While I can write all I want about what I’ve done to date, perhaps the best way to get feedback on this is to share the work to date with the world. So here is a link to the Tableau Dashboard.
The dashboard includes the percentile of their current cap hit around the league, their TPS percentile for the 2019-20 season. The Total Player Score Report (TPS Report) gives the Total player score, but also shows what is driving that score, either the individual outputs or the on ice play. The contract value shows the weighted contract value first, and the more raw number second. As you can see above for Matthews, his contract is right about where it should be and there isn’t any change between the weighted and raw scores, which is common for RFA aged players.

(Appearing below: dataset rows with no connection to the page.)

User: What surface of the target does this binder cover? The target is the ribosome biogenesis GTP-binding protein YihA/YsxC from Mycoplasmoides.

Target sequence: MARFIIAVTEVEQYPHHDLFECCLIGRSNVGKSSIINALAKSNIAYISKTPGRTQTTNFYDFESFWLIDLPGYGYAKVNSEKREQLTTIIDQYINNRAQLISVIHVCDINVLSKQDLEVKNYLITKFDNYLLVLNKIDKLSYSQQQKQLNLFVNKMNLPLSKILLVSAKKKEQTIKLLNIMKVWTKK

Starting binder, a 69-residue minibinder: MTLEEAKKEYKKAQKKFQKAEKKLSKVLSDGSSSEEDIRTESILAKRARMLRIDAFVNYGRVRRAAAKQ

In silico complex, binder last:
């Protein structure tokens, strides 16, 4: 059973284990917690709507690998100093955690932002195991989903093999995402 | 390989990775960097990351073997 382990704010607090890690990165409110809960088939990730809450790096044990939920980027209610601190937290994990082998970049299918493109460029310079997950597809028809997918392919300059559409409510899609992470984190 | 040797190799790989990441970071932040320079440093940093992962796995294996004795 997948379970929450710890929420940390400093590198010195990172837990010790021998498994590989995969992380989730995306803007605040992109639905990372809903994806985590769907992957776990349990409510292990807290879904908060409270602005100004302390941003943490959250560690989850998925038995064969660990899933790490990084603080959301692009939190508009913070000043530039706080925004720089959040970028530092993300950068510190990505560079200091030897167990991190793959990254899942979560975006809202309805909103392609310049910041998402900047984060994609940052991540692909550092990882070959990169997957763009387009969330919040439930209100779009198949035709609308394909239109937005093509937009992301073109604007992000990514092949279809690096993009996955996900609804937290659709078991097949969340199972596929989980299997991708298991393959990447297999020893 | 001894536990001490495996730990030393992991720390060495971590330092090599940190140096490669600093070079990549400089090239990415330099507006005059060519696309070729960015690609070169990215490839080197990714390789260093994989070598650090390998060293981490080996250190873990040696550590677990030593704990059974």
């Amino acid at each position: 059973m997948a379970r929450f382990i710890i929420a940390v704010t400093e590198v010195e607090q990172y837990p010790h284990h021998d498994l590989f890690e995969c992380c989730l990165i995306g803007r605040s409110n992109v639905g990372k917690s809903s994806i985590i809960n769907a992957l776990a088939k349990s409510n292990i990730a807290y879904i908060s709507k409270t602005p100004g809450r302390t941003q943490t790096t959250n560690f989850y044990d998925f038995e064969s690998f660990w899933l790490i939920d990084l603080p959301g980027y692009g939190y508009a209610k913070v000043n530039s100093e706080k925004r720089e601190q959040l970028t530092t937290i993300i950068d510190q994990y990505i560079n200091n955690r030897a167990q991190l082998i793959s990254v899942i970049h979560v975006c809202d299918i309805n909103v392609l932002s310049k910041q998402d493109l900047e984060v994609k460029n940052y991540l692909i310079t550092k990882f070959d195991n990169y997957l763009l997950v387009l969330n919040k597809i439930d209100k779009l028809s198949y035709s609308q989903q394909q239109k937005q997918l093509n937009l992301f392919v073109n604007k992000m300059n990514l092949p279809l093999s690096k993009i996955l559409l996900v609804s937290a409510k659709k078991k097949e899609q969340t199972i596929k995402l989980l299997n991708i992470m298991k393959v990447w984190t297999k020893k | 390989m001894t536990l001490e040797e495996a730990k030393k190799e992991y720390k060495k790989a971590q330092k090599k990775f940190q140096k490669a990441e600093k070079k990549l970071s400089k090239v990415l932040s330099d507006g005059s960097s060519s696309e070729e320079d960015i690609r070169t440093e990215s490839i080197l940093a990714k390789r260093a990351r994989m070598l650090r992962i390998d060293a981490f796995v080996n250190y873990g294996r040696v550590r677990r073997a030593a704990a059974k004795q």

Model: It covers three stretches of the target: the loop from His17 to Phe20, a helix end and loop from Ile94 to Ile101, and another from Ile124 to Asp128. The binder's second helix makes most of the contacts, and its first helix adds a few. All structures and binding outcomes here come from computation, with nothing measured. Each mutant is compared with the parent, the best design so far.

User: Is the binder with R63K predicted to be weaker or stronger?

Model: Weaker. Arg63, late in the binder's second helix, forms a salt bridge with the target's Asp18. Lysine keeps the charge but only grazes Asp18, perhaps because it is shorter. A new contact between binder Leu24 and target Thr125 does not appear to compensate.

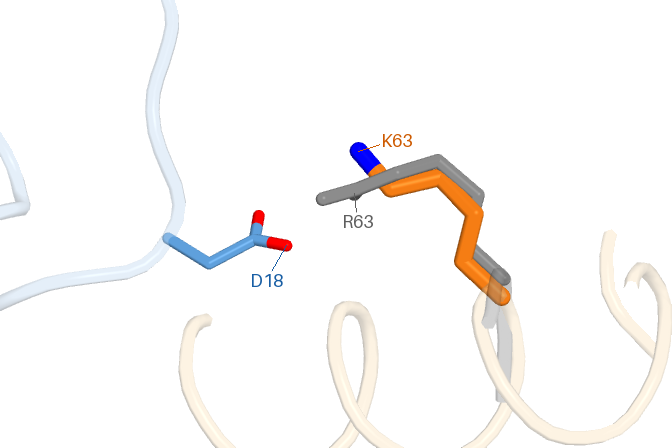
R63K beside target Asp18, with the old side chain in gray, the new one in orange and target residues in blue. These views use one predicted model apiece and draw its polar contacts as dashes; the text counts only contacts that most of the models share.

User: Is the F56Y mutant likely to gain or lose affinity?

The player’s stat line is also included as a point of reference as these are the building blocks for the TPS score, as well as some of the most important comparators like expected goals, corsi, and game score.
Lastly there is a second filterable graph that allows you to look at comparisons for the player above, and see some of the trending patterns.

## Next Steps

Hooooo Doggy, there is still work to be done. First and foremost I need to bring goaltenders into the fold on this. I’m currently leaning towards a save percentage model similar to the one used for the On Ice Play approach.
In addition to that, it would be great to bring prospects into the mix in some regard through lite version of this mixed in with NHL equivalencies. Other pieces like establishing a common value of draft picks would also be a goal.
The other piece that I want to work into this is a means to establish who is driving the line a bit better. Take some of the Draisaitl shine off of Kailer Yamamoto, and what not.
Finally the hope is to add a bit of a predictive component for what the player’s cap hit should be, what their trade value is, and based on history what we can predict their future TPS scores to be as well.
In short, there is still plenty of work that needs to be done on this, but for now I’m happy to better understand how the sausage is made.